Building on recent breakthroughs in autonomous cyber systems and formal methods, DARPA on August 17 announced a new research program called Assured Autonomy that aims to advance the ways computing systems can learn and evolve to better manage variations in the environment and enhance the predictability of autonomous systems like driverless vehicles and unmanned aerial vehicles (UAVs).
“Tremendous advances have been made in the last decade in constructing autonomy systems, as evidenced by the proliferation of a variety of unmanned vehicles. These advances have been driven by innovations in several areas, including sensing and actuation, computing, control theory, design methods, and modelling and simulation,” said Sandeep Neema, program manager, DARPA. “In spite of these advances, deployment and broader adoption of such systems in safety-critical DoD applications remains challenging and controversial.”
The Defense Science Board Report on Autonomy, released in 2016, heavily emphasizes the need for autonomous systems to have a strong degree of trust. Assuring systems operate safely and perform as expected, the report notes, is integral to trust, especially in a military context. But systems must also be designed so that operators can determine whether, once it has been deployed, it is operating reliably, and, if not, that appropriate action can be taken. Assured Autonomy aims to establish trustworthiness at the design stage and incorporate sufficient capabilities so that inevitable variation in operational trustworthiness can be measured and addressed appropriately.
“Historically, assurance has been approached through design processes following rigorous safety standards in development, and demonstrated compliance through system testing,” said Neema. “However, these standards have been developed primarily for human-in-the-loop systems, and don’t extend to learning-enabled systems with advanced levels of autonomy.
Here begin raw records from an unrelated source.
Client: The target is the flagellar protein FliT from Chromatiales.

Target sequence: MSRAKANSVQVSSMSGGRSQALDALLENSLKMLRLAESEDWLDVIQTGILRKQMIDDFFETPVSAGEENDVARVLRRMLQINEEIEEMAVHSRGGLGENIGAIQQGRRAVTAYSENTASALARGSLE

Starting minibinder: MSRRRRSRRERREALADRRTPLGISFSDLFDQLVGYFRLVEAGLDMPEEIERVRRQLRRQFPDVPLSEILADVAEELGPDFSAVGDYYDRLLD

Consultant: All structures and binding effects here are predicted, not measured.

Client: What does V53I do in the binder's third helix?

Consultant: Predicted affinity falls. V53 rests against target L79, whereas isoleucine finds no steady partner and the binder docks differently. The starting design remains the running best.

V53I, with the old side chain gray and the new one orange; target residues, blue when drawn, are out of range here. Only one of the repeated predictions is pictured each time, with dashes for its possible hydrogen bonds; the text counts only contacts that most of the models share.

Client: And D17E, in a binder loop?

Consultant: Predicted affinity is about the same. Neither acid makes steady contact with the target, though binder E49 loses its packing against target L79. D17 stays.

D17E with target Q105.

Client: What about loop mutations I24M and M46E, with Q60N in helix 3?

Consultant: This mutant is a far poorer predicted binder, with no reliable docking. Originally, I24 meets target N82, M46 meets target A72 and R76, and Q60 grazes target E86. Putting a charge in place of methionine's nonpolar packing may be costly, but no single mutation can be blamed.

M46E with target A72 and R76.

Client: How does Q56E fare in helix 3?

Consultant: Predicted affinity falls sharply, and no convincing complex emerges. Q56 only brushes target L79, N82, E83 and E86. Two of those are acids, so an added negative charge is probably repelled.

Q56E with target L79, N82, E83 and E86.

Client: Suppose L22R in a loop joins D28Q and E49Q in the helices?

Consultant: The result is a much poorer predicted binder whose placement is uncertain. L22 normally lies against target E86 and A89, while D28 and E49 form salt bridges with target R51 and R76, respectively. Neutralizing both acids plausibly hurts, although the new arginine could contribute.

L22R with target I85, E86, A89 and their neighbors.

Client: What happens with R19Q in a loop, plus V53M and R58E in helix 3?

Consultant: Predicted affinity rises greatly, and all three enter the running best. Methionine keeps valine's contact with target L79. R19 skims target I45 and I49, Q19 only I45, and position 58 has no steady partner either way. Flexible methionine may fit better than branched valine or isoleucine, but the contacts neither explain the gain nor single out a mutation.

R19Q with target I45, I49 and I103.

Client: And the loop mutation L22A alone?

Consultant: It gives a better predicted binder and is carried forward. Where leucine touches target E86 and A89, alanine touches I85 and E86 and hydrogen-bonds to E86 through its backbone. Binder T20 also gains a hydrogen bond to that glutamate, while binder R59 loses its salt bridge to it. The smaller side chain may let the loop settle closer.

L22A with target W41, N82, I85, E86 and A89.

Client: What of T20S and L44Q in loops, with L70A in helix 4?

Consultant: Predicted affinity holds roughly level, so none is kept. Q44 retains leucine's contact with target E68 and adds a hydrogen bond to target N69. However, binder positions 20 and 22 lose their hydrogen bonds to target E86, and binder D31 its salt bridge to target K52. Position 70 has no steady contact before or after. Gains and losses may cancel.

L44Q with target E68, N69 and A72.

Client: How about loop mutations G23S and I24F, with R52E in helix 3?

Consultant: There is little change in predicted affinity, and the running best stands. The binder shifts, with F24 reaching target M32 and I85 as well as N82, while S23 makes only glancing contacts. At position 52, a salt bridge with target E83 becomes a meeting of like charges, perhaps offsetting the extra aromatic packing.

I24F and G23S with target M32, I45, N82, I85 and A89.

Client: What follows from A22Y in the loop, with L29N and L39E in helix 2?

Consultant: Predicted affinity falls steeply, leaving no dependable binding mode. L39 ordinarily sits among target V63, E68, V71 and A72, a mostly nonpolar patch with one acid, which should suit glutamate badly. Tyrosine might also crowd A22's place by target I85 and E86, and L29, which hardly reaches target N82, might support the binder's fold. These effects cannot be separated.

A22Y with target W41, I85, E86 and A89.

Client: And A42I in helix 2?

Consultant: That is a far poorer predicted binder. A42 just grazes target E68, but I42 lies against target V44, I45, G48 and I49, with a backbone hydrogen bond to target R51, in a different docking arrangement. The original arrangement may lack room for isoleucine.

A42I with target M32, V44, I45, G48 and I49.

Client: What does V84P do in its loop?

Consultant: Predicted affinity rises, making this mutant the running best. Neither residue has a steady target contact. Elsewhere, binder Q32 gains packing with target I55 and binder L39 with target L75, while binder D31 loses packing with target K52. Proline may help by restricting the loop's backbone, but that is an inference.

The assurance approaches today are predicated on the assumption that the systems, once deployed, do not learn and evolve.”
One approach to assurance of autonomous systems that has recently garnered attention, particularly in the context of self-driving vehicles, is based on the idea of “equivalent levels of safety,” i.e., the autonomous system must be at least as safe as a comparable human-in-the-loop system that it replaces. The approach compares known rates of safety incidents of manned systems—number of accidents per thousands of miles driven—and conducting physical trials to determine the corresponding incident rate for autonomous systems. Studies and analyses indicate, however, that assuring safety of autonomous systems in this manner alone is prohibitive, requiring millions of physical trials, perhaps spanning decades. Simulation techniques have been advanced to reduce the needed number of physical trials, but offer very little confidence, particularly with respect to low-probability, high-consequence events.
In contrast to prescriptive, process-oriented standards for safety and assurance, a goal-oriented approach, such as the one espoused by Neema, is arguably more suitable for systems that learn, evolve, and encounter operational variations. In the course of Assured Autonomy program, researchers will aim to develop tools that provide foundational evidence that a system can satisfy explicitly stated functional and safety goals, resulting in a measure of assurance that can also evolve with the system.